I Code Microservices. But I’m Called an Architect
- Sunil Dutt Jha

- Apr 30
- 4 min read

1. What I Do
My title says Architect. My work says something else.
I design microservices. I define APIs. I decide service boundaries. I review code structure. I guide teams on deployment patterns—Kubernetes, containers, scaling strategies.
This is important work. But is this architecture?
2. Where This Work Actually Sits (P5–P6)
What I actually operate inside is the implementation layer.
I work on how services are split, how they communicate, how they scale, how they are deployed. These are decisions about execution—how software is built and run. These sit in P5 (Implementation Tasks) and partly in P6 (Operations).
Microservices, containerization, API contracts, CI/CD pipelines—these are all refinements of implementation.
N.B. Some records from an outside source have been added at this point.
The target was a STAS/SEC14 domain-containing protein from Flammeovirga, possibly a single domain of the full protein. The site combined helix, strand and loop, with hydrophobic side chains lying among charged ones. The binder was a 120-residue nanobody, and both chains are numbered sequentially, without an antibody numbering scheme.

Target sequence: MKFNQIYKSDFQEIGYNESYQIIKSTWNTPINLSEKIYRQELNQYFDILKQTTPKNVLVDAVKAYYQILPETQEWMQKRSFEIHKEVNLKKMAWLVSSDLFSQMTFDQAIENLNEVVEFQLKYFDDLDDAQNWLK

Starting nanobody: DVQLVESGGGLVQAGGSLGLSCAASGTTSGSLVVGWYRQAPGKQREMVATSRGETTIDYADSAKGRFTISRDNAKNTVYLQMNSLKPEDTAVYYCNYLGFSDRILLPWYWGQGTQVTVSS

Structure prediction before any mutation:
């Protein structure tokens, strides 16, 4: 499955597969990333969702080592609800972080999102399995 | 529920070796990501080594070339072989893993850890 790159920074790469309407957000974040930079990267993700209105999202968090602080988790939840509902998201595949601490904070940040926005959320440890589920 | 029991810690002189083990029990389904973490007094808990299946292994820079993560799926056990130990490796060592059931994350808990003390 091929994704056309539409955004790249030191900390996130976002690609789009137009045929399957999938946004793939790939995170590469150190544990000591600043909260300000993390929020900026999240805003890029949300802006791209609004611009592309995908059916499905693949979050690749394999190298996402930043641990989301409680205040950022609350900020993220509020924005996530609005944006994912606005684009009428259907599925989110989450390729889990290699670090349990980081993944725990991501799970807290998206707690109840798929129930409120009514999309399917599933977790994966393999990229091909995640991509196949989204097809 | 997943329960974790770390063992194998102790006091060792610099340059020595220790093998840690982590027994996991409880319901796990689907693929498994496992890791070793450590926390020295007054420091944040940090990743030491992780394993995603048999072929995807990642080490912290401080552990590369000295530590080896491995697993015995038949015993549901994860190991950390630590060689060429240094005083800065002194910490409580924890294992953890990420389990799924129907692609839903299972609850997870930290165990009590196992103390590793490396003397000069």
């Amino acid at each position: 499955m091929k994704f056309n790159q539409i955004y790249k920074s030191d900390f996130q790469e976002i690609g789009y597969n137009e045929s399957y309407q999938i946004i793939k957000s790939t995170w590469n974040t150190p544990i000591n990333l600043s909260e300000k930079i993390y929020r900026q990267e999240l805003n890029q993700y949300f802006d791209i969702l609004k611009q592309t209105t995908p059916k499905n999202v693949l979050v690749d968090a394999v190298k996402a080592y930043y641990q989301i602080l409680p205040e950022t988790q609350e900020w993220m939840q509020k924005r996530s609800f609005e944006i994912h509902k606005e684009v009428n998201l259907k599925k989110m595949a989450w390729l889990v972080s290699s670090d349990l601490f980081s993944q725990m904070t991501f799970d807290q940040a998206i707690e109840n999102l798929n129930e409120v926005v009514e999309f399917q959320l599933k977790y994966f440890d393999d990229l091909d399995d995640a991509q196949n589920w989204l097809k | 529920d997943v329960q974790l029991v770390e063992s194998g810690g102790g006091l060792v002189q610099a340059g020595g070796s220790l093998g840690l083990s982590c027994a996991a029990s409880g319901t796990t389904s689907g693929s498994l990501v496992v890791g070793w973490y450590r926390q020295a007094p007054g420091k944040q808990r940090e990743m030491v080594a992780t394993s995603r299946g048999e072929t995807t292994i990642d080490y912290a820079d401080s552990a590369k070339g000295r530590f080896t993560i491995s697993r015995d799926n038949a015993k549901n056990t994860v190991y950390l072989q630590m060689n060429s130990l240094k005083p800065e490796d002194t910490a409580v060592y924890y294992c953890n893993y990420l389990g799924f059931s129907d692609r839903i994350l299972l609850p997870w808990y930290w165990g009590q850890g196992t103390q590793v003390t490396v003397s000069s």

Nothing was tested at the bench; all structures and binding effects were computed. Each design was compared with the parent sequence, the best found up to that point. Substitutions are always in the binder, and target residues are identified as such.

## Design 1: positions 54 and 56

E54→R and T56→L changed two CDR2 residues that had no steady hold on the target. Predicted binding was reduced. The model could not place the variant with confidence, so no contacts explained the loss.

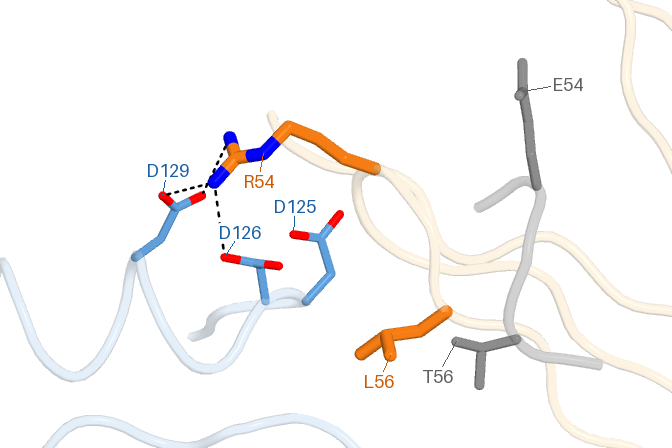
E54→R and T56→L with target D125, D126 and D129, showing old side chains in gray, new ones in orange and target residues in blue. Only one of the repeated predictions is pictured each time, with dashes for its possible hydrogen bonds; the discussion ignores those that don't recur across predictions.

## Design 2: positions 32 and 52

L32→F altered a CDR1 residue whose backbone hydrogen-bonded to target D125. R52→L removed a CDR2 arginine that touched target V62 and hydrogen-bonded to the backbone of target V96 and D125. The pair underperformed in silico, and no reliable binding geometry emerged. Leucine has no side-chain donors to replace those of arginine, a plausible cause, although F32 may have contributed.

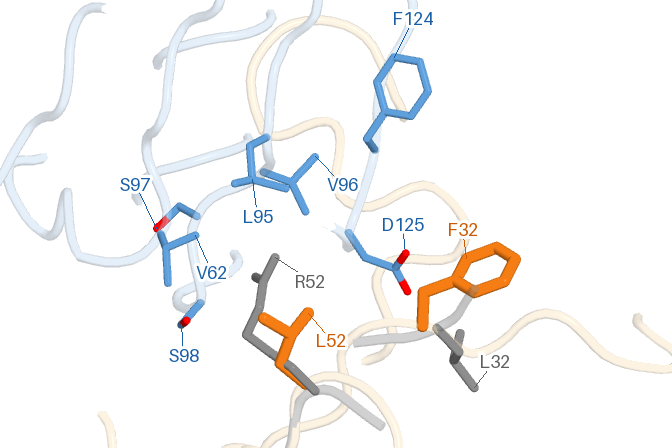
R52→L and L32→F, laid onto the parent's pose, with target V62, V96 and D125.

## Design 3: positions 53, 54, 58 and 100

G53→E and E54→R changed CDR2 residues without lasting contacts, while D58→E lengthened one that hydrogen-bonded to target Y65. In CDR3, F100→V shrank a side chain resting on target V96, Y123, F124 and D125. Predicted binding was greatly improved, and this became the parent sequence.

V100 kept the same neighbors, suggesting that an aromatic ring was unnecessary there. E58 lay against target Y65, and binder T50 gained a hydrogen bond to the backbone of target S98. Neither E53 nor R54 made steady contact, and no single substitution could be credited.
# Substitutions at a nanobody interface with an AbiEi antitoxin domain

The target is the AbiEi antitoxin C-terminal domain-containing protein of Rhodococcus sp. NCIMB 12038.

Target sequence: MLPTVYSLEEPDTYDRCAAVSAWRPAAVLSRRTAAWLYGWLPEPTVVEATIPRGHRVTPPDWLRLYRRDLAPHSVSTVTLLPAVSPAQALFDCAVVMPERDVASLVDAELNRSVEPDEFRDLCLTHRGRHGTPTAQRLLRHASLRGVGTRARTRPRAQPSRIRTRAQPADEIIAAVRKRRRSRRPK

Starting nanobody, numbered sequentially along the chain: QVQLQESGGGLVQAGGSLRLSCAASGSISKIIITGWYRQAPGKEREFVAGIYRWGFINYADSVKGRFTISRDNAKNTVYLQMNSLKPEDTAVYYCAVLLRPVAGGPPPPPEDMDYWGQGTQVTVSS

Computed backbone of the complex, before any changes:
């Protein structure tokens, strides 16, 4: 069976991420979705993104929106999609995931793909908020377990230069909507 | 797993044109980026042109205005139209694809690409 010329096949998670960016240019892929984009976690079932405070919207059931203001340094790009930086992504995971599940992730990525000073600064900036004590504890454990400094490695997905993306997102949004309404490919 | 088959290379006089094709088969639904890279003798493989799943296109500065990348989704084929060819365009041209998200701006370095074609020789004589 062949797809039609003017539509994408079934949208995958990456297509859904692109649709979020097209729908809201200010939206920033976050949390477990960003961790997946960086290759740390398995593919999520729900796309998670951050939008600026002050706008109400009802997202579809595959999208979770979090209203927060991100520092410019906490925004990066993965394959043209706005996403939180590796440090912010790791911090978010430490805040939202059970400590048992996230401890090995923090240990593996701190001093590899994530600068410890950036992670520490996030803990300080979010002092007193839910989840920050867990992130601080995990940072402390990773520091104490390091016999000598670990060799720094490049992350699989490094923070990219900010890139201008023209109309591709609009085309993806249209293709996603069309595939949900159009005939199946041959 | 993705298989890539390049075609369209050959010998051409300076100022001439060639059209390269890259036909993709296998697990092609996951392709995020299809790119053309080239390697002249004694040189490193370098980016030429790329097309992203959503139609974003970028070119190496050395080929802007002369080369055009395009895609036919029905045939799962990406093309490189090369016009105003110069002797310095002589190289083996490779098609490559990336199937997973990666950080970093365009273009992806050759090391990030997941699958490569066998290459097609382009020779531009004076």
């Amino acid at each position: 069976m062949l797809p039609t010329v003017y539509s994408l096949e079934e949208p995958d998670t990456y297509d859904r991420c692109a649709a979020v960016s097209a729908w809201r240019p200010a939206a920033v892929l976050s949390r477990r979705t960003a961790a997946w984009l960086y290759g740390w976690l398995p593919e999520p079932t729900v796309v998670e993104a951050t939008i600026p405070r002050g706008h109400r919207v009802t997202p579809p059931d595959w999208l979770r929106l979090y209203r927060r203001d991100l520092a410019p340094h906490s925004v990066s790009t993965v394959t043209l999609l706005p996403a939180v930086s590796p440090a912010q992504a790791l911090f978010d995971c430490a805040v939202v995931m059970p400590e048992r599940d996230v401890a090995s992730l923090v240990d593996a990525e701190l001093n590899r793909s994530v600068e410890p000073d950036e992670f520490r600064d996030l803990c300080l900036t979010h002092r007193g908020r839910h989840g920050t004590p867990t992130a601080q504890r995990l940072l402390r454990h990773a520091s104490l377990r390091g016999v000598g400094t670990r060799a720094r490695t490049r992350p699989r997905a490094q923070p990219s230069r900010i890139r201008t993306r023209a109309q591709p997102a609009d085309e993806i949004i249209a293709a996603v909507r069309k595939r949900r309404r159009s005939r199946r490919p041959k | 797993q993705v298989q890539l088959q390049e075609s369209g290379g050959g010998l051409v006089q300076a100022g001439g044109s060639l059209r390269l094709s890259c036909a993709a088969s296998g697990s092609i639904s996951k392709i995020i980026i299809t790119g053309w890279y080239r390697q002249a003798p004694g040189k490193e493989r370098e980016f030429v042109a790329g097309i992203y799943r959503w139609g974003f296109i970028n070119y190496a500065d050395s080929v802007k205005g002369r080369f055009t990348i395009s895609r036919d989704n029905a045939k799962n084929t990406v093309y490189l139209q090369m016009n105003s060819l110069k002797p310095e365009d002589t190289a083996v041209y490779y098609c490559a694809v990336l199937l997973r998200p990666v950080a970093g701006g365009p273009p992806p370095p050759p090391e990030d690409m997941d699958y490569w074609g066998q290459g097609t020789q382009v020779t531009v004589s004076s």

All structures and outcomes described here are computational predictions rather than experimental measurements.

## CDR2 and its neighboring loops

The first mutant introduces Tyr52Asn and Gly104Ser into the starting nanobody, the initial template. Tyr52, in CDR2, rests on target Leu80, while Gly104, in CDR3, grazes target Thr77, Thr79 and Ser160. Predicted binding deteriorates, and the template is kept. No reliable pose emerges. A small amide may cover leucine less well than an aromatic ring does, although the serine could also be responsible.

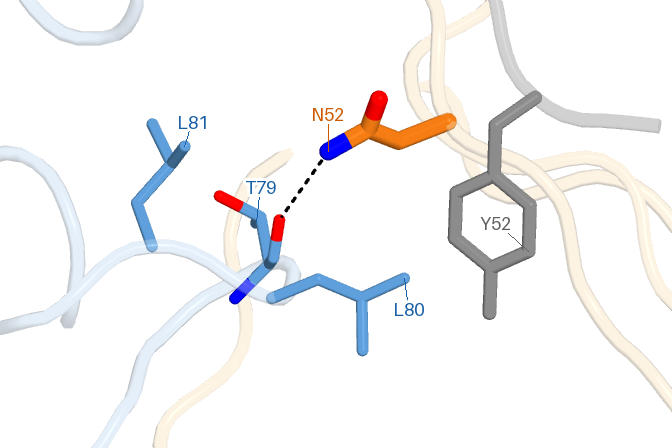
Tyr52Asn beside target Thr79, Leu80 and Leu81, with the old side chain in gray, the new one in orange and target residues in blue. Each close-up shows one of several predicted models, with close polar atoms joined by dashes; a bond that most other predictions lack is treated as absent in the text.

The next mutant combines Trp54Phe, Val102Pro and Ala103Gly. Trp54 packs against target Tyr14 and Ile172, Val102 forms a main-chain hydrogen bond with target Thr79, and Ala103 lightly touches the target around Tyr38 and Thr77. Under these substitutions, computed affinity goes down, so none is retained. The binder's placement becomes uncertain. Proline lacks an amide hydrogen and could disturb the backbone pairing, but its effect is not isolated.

They improve agility, scalability, and maintainability.
But they do not define what the enterprise is, what decisions it must make, or how those decisions flow across departments. Yet I carry the title Architect.
3. Why I Believe I Am Doing Architecture
Because I define structure in code. Because I break monoliths into services. Because I influence how systems are designed. Because teams depend on my decisions.
All of this gives a sense of structural code control. But the code structure I define is for system implementation. It does not define the system, visualize the system, or show how the system fits inside the enterprise.